● **TASK PROMPT**: Without changing a character, return the entries, but not the images they hold.

● **INPUT**:

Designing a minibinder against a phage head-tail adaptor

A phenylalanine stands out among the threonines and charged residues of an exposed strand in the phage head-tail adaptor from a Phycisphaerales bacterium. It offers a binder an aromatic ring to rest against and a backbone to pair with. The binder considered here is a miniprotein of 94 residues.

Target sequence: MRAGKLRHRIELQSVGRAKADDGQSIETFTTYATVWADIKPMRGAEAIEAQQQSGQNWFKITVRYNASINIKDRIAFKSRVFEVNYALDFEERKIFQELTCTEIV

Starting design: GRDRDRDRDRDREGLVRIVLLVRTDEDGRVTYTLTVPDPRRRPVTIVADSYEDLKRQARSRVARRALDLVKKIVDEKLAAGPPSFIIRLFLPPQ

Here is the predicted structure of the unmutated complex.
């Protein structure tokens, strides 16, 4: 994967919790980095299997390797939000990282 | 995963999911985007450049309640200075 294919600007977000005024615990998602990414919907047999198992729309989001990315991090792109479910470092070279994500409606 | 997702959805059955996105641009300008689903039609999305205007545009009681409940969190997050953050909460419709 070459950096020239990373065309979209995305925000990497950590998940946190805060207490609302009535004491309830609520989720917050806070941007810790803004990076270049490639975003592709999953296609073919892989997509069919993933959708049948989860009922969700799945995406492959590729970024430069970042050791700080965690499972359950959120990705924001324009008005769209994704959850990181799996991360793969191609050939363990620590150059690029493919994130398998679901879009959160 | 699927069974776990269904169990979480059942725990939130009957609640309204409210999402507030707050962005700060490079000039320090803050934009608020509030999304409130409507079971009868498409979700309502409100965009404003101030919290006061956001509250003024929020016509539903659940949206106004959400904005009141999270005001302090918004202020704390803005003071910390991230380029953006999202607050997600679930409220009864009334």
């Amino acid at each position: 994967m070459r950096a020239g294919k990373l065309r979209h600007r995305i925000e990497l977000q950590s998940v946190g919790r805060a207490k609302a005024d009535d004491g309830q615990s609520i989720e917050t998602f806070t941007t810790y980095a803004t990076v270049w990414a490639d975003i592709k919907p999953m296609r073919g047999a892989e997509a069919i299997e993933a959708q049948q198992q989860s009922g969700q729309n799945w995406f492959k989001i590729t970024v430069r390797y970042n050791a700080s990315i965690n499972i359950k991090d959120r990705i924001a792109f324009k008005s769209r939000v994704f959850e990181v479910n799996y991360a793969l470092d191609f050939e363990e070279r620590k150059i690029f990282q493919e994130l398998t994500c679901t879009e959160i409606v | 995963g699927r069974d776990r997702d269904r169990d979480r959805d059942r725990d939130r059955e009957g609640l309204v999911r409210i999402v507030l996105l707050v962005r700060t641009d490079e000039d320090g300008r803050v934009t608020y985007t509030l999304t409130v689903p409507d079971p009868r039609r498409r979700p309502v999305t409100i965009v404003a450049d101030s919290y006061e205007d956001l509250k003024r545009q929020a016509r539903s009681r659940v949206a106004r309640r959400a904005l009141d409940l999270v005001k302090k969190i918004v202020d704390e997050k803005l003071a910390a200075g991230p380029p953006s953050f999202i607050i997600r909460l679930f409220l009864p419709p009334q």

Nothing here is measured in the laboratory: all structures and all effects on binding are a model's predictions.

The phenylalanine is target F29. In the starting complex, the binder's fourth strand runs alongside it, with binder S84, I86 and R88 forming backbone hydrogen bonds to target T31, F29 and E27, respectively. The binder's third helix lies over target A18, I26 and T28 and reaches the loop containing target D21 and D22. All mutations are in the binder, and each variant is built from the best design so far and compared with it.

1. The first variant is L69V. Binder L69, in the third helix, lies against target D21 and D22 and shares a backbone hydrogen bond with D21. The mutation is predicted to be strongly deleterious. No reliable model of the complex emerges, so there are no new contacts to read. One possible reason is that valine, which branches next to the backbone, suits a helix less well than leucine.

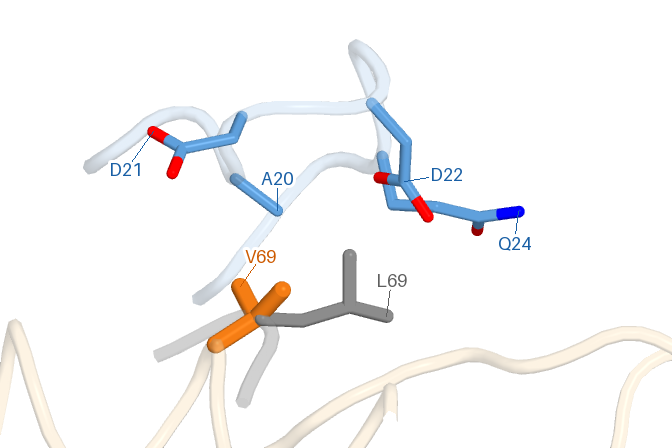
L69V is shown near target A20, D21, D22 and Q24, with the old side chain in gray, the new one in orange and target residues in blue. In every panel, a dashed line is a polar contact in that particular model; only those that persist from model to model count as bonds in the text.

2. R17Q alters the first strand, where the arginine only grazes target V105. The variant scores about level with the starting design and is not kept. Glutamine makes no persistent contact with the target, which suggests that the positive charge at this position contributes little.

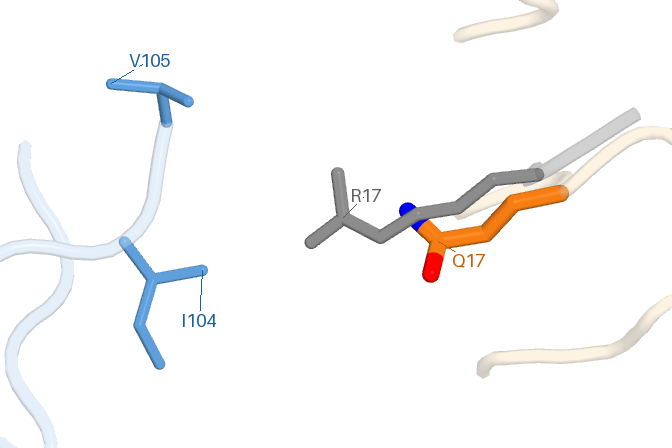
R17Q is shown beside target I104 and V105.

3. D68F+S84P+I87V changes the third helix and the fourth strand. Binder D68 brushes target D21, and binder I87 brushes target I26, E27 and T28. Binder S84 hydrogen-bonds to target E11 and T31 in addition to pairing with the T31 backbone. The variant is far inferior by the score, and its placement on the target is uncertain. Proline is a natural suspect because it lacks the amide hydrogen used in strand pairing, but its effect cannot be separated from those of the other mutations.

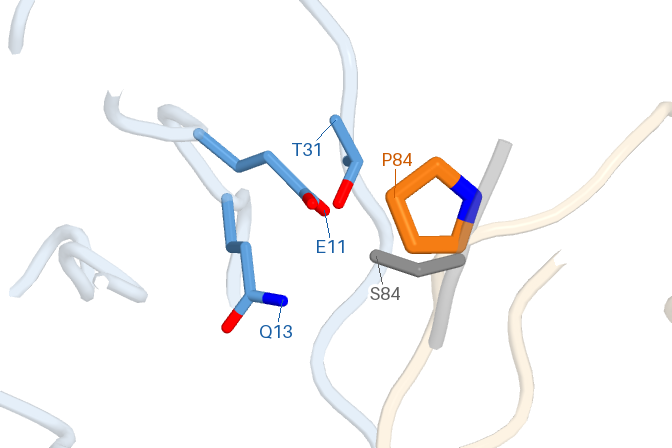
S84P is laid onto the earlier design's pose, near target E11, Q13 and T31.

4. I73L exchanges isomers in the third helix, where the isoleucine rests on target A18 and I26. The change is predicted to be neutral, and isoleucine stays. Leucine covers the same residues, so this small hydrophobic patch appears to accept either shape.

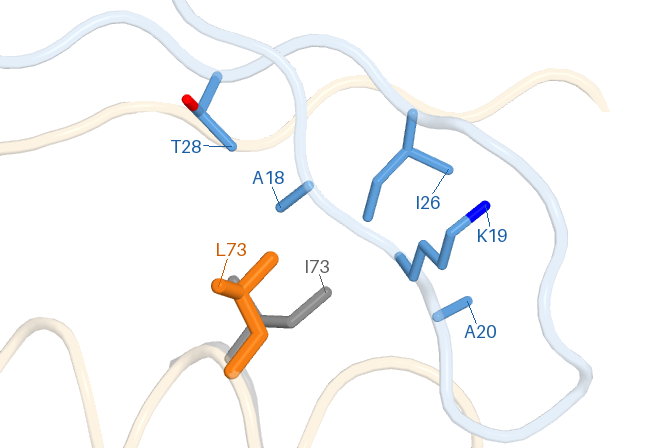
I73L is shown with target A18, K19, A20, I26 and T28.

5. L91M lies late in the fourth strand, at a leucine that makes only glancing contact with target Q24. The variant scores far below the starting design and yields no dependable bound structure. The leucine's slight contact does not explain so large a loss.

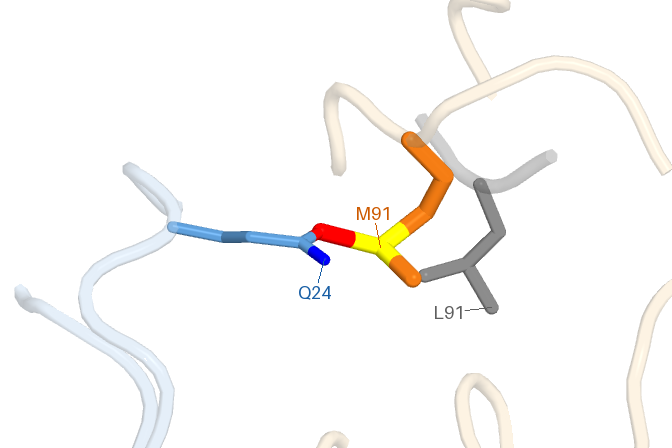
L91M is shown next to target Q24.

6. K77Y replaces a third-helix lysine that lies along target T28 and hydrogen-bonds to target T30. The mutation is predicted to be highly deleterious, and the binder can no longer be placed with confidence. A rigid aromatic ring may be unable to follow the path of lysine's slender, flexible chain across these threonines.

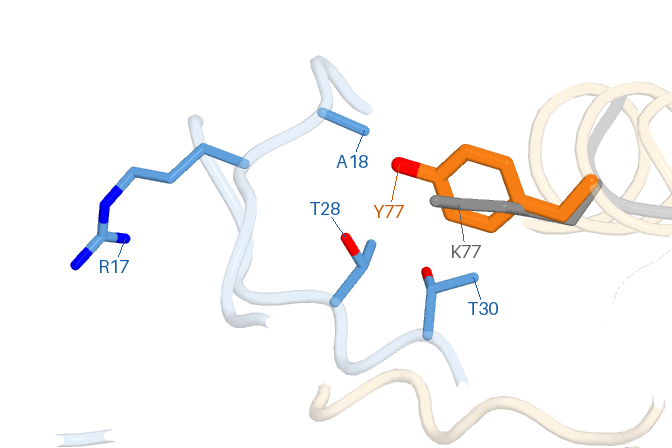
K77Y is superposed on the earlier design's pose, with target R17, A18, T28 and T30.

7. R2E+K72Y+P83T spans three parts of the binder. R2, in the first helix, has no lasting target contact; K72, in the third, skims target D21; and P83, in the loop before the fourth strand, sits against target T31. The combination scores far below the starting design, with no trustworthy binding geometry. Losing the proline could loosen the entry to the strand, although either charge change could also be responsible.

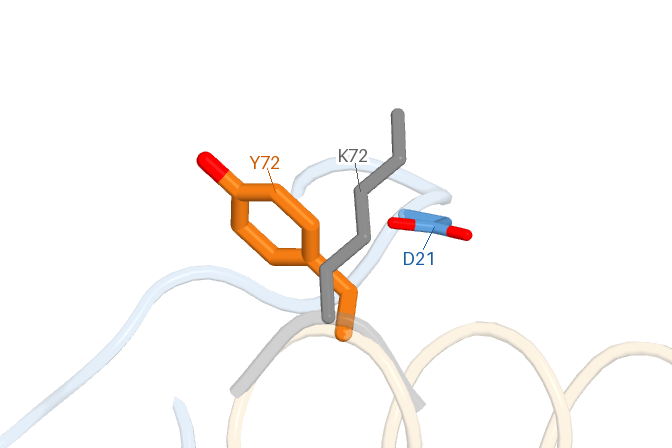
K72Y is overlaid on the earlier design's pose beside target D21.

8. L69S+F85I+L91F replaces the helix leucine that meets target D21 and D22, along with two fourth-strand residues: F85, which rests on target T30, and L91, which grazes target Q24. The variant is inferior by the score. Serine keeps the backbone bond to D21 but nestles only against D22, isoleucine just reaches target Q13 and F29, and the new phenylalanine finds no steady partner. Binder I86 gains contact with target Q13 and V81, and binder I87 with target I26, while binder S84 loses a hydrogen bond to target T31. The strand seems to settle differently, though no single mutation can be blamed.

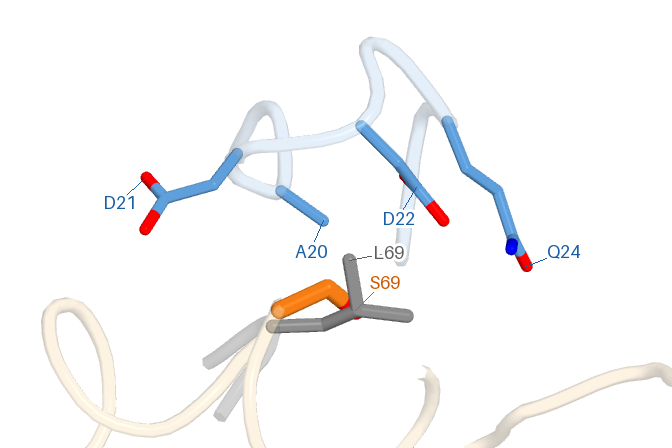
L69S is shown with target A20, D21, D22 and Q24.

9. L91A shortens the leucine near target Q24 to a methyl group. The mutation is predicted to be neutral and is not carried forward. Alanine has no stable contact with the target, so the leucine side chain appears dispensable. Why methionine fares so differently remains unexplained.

● **TASK ANSWER**:
Designing a minibinder against a phage head-tail adaptor

A phenylalanine stands out among the threonines and charged residues of an exposed strand in the phage head-tail adaptor from a Phycisphaerales bacterium. It offers a binder an aromatic ring to rest against and a backbone to pair with. The binder considered here is a miniprotein of 94 residues.

Target sequence: MRAGKLRHRIELQSVGRAKADDGQSIETFTTYATVWADIKPMRGAEAIEAQQQSGQNWFKITVRYNASINIKDRIAFKSRVFEVNYALDFEERKIFQELTCTEIV

Starting design: GRDRDRDRDRDREGLVRIVLLVRTDEDGRVTYTLTVPDPRRRPVTIVADSYEDLKRQARSRVARRALDLVKKIVDEKLAAGPPSFIIRLFLPPQ

Here is the predicted structure of the unmutated complex.
């Protein structure tokens, strides 16, 4: 994967919790980095299997390797939000990282 | 995963999911985007450049309640200075 294919600007977000005024615990998602990414919907047999198992729309989001990315991090792109479910470092070279994500409606 | 997702959805059955996105641009300008689903039609999305205007545009009681409940969190997050953050909460419709 070459950096020239990373065309979209995305925000990497950590998940946190805060207490609302009535004491309830609520989720917050806070941007810790803004990076270049490639975003592709999953296609073919892989997509069919993933959708049948989860009922969700799945995406492959590729970024430069970042050791700080965690499972359950959120990705924001324009008005769209994704959850990181799996991360793969191609050939363990620590150059690029493919994130398998679901879009959160 | 699927069974776990269904169990979480059942725990939130009957609640309204409210999402507030707050962005700060490079000039320090803050934009608020509030999304409130409507079971009868498409979700309502409100965009404003101030919290006061956001509250003024929020016509539903659940949206106004959400904005009141999270005001302090918004202020704390803005003071910390991230380029953006999202607050997600679930409220009864009334």
């Amino acid at each position: 994967m070459r950096a020239g294919k990373l065309r979209h600007r995305i925000e990497l977000q950590s998940v946190g919790r805060a207490k609302a005024d009535d004491g309830q615990s609520i989720e917050t998602f806070t941007t810790y980095a803004t990076v270049w990414a490639d975003i592709k919907p999953m296609r073919g047999a892989e997509a069919i299997e993933a959708q049948q198992q989860s009922g969700q729309n799945w995406f492959k989001i590729t970024v430069r390797y970042n050791a700080s990315i965690n499972i359950k991090d959120r990705i924001a792109f324009k008005s769209r939000v994704f959850e990181v479910n799996y991360a793969l470092d191609f050939e363990e070279r620590k150059i690029f990282q493919e994130l398998t994500c679901t879009e959160i409606v | 995963g699927r069974d776990r997702d269904r169990d979480r959805d059942r725990d939130r059955e009957g609640l309204v999911r409210i999402v507030l996105l707050v962005r700060t641009d490079e000039d320090g300008r803050v934009t608020y985007t509030l999304t409130v689903p409507d079971p009868r039609r498409r979700p309502v999305t409100i965009v404003a450049d101030s919290y006061e205007d956001l509250k003024r545009q929020a016509r539903s009681r659940v949206a106004r309640r959400a904005l009141d409940l999270v005001k302090k969190i918004v202020d704390e997050k803005l003071a910390a200075g991230p380029p953006s953050f999202i607050i997600r909460l679930f409220l009864p419709p009334q």

Nothing here is measured in the laboratory: all structures and all effects on binding are a model's predictions.

The phenylalanine is target F29. In the starting complex, the binder's fourth strand runs alongside it, with binder S84, I86 and R88 forming backbone hydrogen bonds to target T31, F29 and E27, respectively. The binder's third helix lies over target A18, I26 and T28 and reaches the loop containing target D21 and D22. All mutations are in the binder, and each variant is built from the best design so far and compared with it.

1. The first variant is L69V. Binder L69, in the third helix, lies against target D21 and D22 and shares a backbone hydrogen bond with D21. The mutation is predicted to be strongly deleterious. No reliable model of the complex emerges, so there are no new contacts to read. One possible reason is that valine, which branches next to the backbone, suits a helix less well than leucine.

L69V is shown near target A20, D21, D22 and Q24, with the old side chain in gray, the new one in orange and target residues in blue. In every panel, a dashed line is a polar contact in that particular model; only those that persist from model to model count as bonds in the text.

2. R17Q alters the first strand, where the arginine only grazes target V105. The variant scores about level with the starting design and is not kept. Glutamine makes no persistent contact with the target, which suggests that the positive charge at this position contributes little.

R17Q is shown beside target I104 and V105.

3. D68F+S84P+I87V changes the third helix and the fourth strand. Binder D68 brushes target D21, and binder I87 brushes target I26, E27 and T28. Binder S84 hydrogen-bonds to target E11 and T31 in addition to pairing with the T31 backbone. The variant is far inferior by the score, and its placement on the target is uncertain. Proline is a natural suspect because it lacks the amide hydrogen used in strand pairing, but its effect cannot be separated from those of the other mutations.

S84P is laid onto the earlier design's pose, near target E11, Q13 and T31.

4. I73L exchanges isomers in the third helix, where the isoleucine rests on target A18 and I26. The change is predicted to be neutral, and isoleucine stays. Leucine covers the same residues, so this small hydrophobic patch appears to accept either shape.

I73L is shown with target A18, K19, A20, I26 and T28.

5. L91M lies late in the fourth strand, at a leucine that makes only glancing contact with target Q24. The variant scores far below the starting design and yields no dependable bound structure. The leucine's slight contact does not explain so large a loss.

L91M is shown next to target Q24.

6. K77Y replaces a third-helix lysine that lies along target T28 and hydrogen-bonds to target T30. The mutation is predicted to be highly deleterious, and the binder can no longer be placed with confidence. A rigid aromatic ring may be unable to follow the path of lysine's slender, flexible chain across these threonines.

K77Y is superposed on the earlier design's pose, with target R17, A18, T28 and T30.

7. R2E+K72Y+P83T spans three parts of the binder. R2, in the first helix, has no lasting target contact; K72, in the third, skims target D21; and P83, in the loop before the fourth strand, sits against target T31. The combination scores far below the starting design, with no trustworthy binding geometry. Losing the proline could loosen the entry to the strand, although either charge change could also be responsible.

K72Y is overlaid on the earlier design's pose beside target D21.

8. L69S+F85I+L91F replaces the helix leucine that meets target D21 and D22, along with two fourth-strand residues: F85, which rests on target T30, and L91, which grazes target Q24. The variant is inferior by the score. Serine keeps the backbone bond to D21 but nestles only against D22, isoleucine just reaches target Q13 and F29, and the new phenylalanine finds no steady partner. Binder I86 gains contact with target Q13 and V81, and binder I87 with target I26, while binder S84 loses a hydrogen bond to target T31. The strand seems to settle differently, though no single mutation can be blamed.

L69S is shown with target A20, D21, D22 and Q24.

9. L91A shortens the leucine near target Q24 to a methyl group. The mutation is predicted to be neutral and is not carried forward. Alanine has no stable contact with the target, so the leucine side chain appears dispensable. Why methionine fares so differently remains unexplained.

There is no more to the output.